Task details -
Starting with the line that has "Asp33Phe beside target Pro27 and Trp28." in the records below and ending with the line that has "Leu106 in CDR3", output those lines exactly and nothing more; omit the pictures.
**** Input data
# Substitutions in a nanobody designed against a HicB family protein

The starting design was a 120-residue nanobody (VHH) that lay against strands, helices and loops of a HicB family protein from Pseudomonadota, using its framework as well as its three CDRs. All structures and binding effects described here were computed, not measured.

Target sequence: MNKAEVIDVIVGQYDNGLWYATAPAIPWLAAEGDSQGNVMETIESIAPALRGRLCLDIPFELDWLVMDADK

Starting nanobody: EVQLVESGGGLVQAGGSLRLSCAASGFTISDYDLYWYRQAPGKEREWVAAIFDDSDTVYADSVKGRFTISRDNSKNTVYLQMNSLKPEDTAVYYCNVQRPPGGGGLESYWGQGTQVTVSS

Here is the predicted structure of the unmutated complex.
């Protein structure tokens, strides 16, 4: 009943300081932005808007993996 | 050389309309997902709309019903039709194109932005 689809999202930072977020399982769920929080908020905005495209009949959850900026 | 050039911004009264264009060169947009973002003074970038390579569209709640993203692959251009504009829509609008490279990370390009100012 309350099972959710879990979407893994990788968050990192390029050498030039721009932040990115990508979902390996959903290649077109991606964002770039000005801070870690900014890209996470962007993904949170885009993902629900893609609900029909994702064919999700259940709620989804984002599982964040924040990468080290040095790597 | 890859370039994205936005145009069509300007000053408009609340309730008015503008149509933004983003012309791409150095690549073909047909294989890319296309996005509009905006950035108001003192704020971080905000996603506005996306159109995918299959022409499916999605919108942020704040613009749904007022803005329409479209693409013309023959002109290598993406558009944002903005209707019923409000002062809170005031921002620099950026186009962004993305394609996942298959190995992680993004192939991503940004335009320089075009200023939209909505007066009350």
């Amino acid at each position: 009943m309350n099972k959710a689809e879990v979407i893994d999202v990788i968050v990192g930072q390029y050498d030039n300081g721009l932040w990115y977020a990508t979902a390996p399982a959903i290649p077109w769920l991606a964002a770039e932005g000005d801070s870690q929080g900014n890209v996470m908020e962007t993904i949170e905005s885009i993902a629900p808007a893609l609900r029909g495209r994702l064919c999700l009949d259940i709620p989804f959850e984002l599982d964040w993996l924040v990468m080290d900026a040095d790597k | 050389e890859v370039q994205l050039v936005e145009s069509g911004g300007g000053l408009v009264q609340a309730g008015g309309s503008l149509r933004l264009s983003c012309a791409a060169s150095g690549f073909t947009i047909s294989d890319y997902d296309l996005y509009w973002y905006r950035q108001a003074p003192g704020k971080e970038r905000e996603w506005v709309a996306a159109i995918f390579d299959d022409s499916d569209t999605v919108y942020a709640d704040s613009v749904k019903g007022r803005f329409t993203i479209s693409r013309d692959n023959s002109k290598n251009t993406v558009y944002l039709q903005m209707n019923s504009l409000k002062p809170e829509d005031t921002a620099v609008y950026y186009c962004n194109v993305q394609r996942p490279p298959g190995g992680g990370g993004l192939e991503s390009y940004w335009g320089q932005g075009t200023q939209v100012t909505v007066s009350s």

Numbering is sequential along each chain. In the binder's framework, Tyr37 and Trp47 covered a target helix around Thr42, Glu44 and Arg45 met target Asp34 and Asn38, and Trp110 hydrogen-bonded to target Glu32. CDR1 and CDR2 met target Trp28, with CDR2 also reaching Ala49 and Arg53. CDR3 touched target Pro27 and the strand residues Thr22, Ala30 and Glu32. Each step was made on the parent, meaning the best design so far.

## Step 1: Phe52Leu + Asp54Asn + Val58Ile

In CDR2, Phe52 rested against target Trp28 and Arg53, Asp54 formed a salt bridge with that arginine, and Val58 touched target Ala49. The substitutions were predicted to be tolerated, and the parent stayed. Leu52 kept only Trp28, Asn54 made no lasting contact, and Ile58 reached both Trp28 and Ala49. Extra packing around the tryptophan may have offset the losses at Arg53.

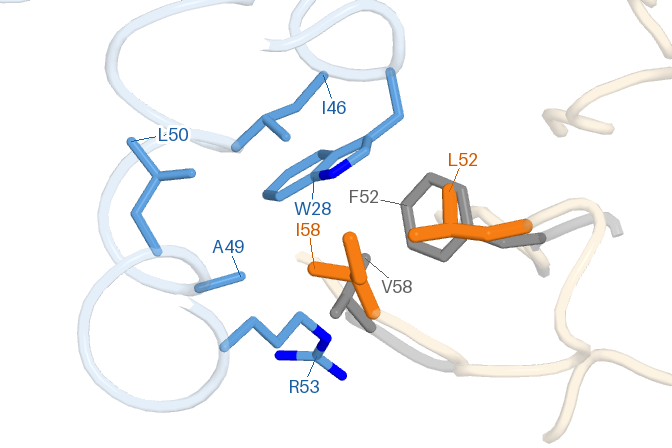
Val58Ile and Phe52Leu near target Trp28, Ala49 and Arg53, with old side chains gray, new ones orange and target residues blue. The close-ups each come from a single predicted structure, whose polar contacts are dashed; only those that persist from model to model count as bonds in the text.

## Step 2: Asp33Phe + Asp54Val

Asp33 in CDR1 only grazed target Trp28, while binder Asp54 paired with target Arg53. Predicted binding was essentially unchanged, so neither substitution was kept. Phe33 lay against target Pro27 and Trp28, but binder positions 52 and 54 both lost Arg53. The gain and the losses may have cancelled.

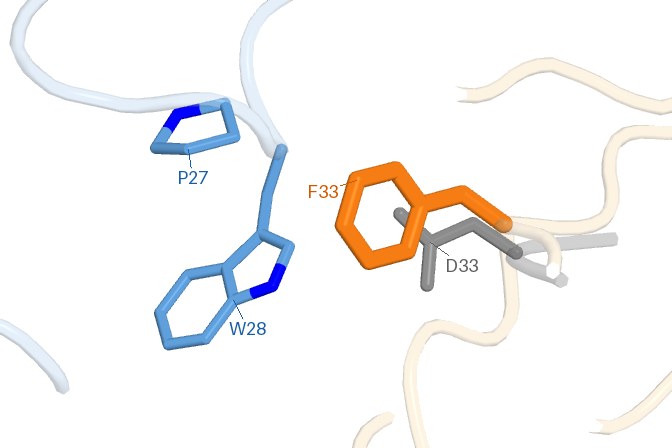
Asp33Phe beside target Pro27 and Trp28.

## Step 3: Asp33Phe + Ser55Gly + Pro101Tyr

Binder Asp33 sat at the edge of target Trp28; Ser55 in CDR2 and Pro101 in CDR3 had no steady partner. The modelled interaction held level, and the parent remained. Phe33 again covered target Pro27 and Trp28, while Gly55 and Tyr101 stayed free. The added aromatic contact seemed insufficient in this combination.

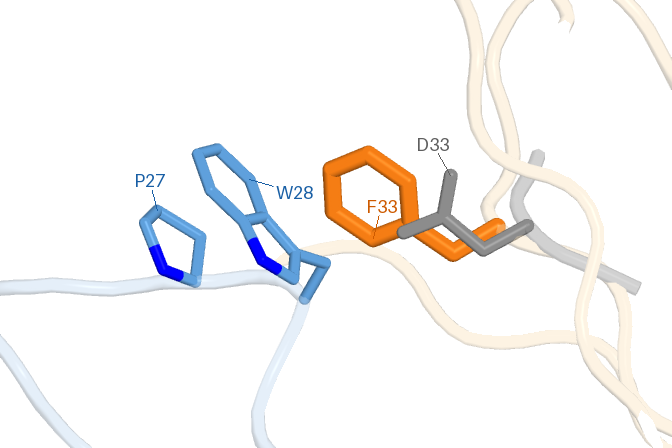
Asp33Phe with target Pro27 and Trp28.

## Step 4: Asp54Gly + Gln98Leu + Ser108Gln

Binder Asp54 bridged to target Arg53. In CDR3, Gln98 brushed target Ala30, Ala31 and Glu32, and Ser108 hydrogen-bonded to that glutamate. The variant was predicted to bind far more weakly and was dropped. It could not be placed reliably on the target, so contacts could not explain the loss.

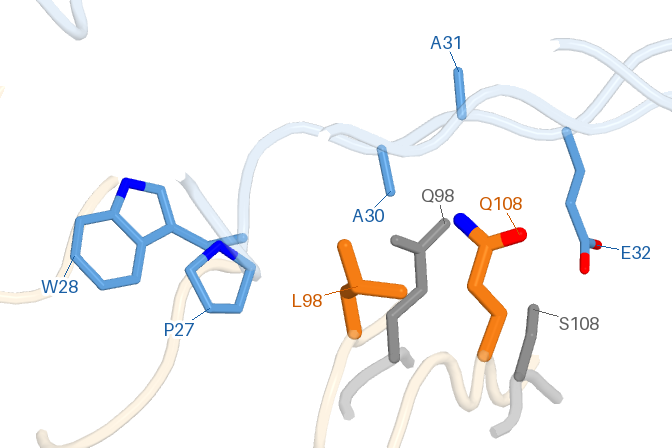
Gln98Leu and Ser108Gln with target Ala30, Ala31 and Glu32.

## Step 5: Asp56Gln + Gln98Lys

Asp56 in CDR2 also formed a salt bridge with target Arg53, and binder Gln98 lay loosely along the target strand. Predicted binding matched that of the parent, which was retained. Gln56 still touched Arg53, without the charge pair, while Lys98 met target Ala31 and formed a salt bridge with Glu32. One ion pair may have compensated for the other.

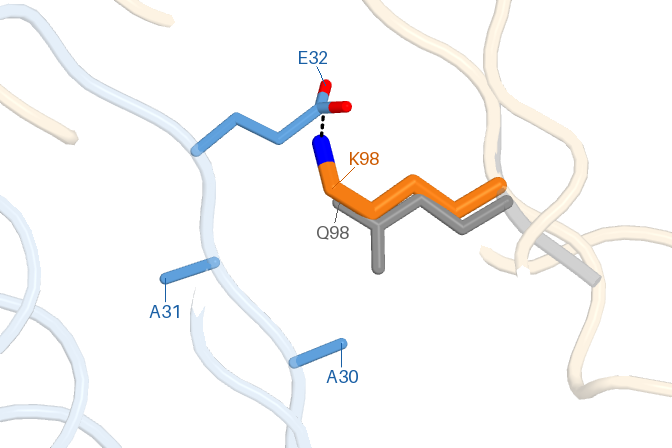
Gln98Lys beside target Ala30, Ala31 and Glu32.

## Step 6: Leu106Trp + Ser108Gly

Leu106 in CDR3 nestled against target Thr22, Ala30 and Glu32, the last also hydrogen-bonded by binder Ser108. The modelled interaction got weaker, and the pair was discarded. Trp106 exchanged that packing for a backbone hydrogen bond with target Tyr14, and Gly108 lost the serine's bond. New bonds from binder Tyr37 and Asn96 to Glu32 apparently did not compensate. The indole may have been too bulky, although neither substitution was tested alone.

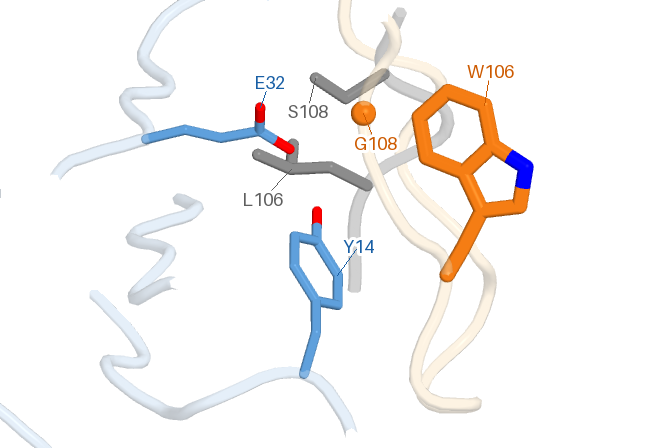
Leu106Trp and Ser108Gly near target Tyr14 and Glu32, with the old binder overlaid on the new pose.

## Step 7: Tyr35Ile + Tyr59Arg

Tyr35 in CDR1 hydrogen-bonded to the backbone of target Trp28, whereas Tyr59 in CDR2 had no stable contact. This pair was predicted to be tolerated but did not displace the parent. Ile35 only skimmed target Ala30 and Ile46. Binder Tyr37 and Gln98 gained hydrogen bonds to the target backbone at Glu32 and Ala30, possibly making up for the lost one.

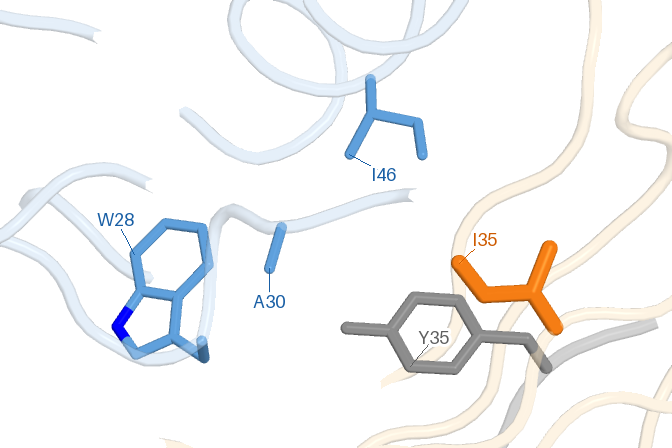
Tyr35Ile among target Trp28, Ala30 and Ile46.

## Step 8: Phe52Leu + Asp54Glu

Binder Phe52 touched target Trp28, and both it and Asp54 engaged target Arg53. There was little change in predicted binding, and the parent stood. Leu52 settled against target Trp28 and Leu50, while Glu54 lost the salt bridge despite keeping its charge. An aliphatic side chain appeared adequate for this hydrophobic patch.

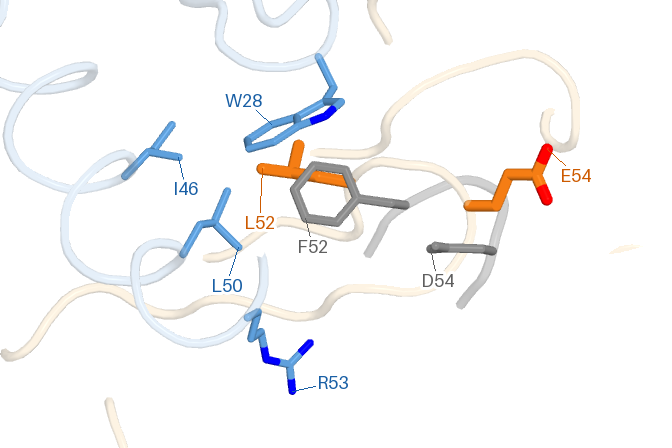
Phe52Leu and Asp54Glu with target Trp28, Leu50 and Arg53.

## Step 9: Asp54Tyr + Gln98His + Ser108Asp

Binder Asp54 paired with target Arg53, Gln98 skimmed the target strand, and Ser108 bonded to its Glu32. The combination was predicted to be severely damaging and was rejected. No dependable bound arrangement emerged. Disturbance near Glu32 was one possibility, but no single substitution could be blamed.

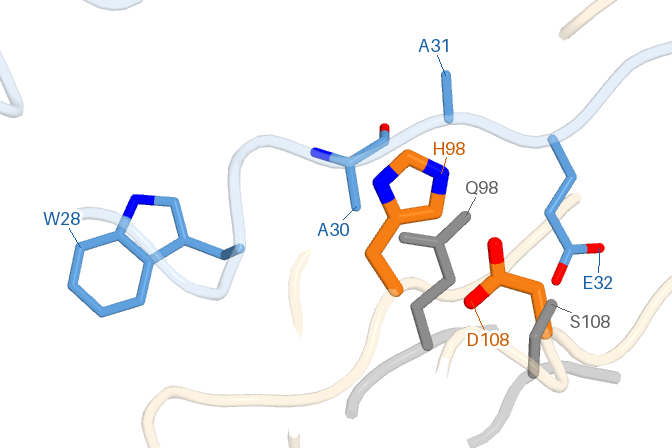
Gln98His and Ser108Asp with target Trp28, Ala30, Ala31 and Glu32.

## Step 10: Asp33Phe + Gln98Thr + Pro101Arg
********
Answer -
Asp33Phe beside target Pro27 and Trp28.

## Step 3: Asp33Phe + Ser55Gly + Pro101Tyr

Binder Asp33 sat at the edge of target Trp28; Ser55 in CDR2 and Pro101 in CDR3 had no steady partner. The modelled interaction held level, and the parent remained. Phe33 again covered target Pro27 and Trp28, while Gly55 and Tyr101 stayed free. The added aromatic contact seemed insufficient in this combination.

Asp33Phe with target Pro27 and Trp28.

## Step 4: Asp54Gly + Gln98Leu + Ser108Gln

Binder Asp54 bridged to target Arg53. In CDR3, Gln98 brushed target Ala30, Ala31 and Glu32, and Ser108 hydrogen-bonded to that glutamate. The variant was predicted to bind far more weakly and was dropped. It could not be placed reliably on the target, so contacts could not explain the loss.

Gln98Leu and Ser108Gln with target Ala30, Ala31 and Glu32.

## Step 5: Asp56Gln + Gln98Lys

Asp56 in CDR2 also formed a salt bridge with target Arg53, and binder Gln98 lay loosely along the target strand. Predicted binding matched that of the parent, which was retained. Gln56 still touched Arg53, without the charge pair, while Lys98 met target Ala31 and formed a salt bridge with Glu32. One ion pair may have compensated for the other.

Gln98Lys beside target Ala30, Ala31 and Glu32.

## Step 6: Leu106Trp + Ser108Gly

Leu106 in CDR3 nestled against target Thr22, Ala30 and Glu32, the last also hydrogen-bonded by binder Ser108. The modelled interaction got weaker, and the pair was discarded. Trp106 exchanged that packing for a backbone hydrogen bond with target Tyr14, and Gly108 lost the serine's bond. New bonds from binder Tyr37 and Asn96 to Glu32 apparently did not compensate. The indole may have been too bulky, although neither substitution was tested alone.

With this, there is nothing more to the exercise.